• [MATERIAL SUPPLIED]
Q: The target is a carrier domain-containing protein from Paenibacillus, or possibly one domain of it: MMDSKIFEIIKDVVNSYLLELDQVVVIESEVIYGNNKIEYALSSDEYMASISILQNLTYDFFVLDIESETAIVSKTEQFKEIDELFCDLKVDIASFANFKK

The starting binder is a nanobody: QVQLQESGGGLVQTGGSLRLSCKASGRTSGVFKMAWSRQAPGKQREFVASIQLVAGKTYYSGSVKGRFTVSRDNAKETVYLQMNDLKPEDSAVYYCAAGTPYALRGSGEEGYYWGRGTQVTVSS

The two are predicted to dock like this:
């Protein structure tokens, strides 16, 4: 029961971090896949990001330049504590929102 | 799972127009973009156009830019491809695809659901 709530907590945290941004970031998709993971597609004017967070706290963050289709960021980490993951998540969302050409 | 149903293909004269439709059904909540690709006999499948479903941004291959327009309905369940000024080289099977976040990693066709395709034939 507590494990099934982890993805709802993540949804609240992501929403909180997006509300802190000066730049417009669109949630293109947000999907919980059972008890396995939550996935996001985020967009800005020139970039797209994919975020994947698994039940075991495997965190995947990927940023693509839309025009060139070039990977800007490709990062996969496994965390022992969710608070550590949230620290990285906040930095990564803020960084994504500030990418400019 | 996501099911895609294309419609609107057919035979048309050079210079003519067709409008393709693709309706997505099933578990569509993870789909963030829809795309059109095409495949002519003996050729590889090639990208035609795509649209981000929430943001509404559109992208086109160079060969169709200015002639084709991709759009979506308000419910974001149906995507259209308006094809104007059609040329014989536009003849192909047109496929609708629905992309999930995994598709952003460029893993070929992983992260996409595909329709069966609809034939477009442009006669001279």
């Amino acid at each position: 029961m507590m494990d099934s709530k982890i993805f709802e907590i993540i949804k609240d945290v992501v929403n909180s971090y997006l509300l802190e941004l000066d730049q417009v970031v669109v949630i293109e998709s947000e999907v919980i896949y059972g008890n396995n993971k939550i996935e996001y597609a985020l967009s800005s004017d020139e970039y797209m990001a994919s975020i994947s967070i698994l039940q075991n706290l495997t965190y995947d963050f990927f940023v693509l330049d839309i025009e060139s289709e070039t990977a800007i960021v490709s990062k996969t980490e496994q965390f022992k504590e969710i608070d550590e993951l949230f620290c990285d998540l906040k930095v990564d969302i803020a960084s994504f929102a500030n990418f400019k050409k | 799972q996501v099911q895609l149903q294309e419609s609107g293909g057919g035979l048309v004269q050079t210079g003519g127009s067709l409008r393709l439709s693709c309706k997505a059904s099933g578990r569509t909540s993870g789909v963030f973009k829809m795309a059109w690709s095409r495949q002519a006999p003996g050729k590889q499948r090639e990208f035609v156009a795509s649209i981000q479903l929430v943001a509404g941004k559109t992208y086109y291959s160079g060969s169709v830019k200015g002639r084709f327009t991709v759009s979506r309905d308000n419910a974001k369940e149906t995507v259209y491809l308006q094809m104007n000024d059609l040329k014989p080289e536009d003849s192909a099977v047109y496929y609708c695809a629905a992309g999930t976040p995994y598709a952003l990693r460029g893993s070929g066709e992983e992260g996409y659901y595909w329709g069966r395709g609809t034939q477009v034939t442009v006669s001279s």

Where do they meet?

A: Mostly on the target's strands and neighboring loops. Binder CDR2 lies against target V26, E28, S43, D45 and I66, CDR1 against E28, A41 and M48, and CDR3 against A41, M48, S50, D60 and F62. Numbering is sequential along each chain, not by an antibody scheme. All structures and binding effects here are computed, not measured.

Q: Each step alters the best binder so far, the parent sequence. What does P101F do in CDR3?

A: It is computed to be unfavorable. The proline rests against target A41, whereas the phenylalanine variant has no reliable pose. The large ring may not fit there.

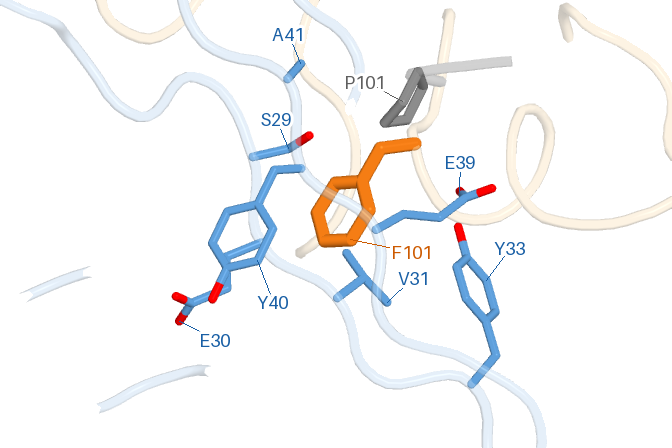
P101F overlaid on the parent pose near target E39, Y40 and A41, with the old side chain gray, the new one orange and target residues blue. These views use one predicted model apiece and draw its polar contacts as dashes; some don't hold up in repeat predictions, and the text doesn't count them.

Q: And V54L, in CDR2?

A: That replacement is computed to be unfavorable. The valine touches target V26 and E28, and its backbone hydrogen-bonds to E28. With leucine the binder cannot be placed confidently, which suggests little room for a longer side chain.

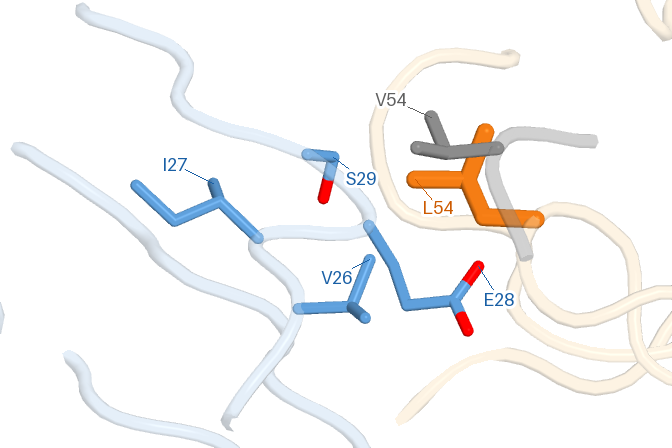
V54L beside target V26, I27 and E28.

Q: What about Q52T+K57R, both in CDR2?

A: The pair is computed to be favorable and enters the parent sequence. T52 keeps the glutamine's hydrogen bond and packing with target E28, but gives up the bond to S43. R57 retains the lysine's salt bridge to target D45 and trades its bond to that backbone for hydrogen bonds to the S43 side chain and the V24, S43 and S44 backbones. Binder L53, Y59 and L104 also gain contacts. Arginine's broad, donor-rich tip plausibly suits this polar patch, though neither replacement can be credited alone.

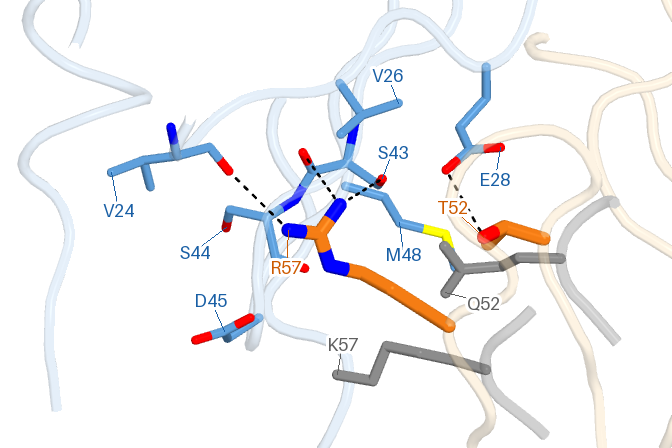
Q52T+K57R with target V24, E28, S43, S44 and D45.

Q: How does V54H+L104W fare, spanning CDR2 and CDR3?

• [WORK INSTRUCTIONS] Your reply should give again exactly the lines from the one with "A: The pair" through the last line of the data, with both ends included and pictures left out.

• [PROBLEM SOLUTION]
A: The pair is computed to be favorable and enters the parent sequence. T52 keeps the glutamine's hydrogen bond and packing with target E28, but gives up the bond to S43. R57 retains the lysine's salt bridge to target D45 and trades its bond to that backbone for hydrogen bonds to the S43 side chain and the V24, S43 and S44 backbones. Binder L53, Y59 and L104 also gain contacts. Arginine's broad, donor-rich tip plausibly suits this polar patch, though neither replacement can be credited alone.

Q52T+K57R with target V24, E28, S43, S44 and D45.

Q: How does V54H+L104W fare, spanning CDR2 and CDR3?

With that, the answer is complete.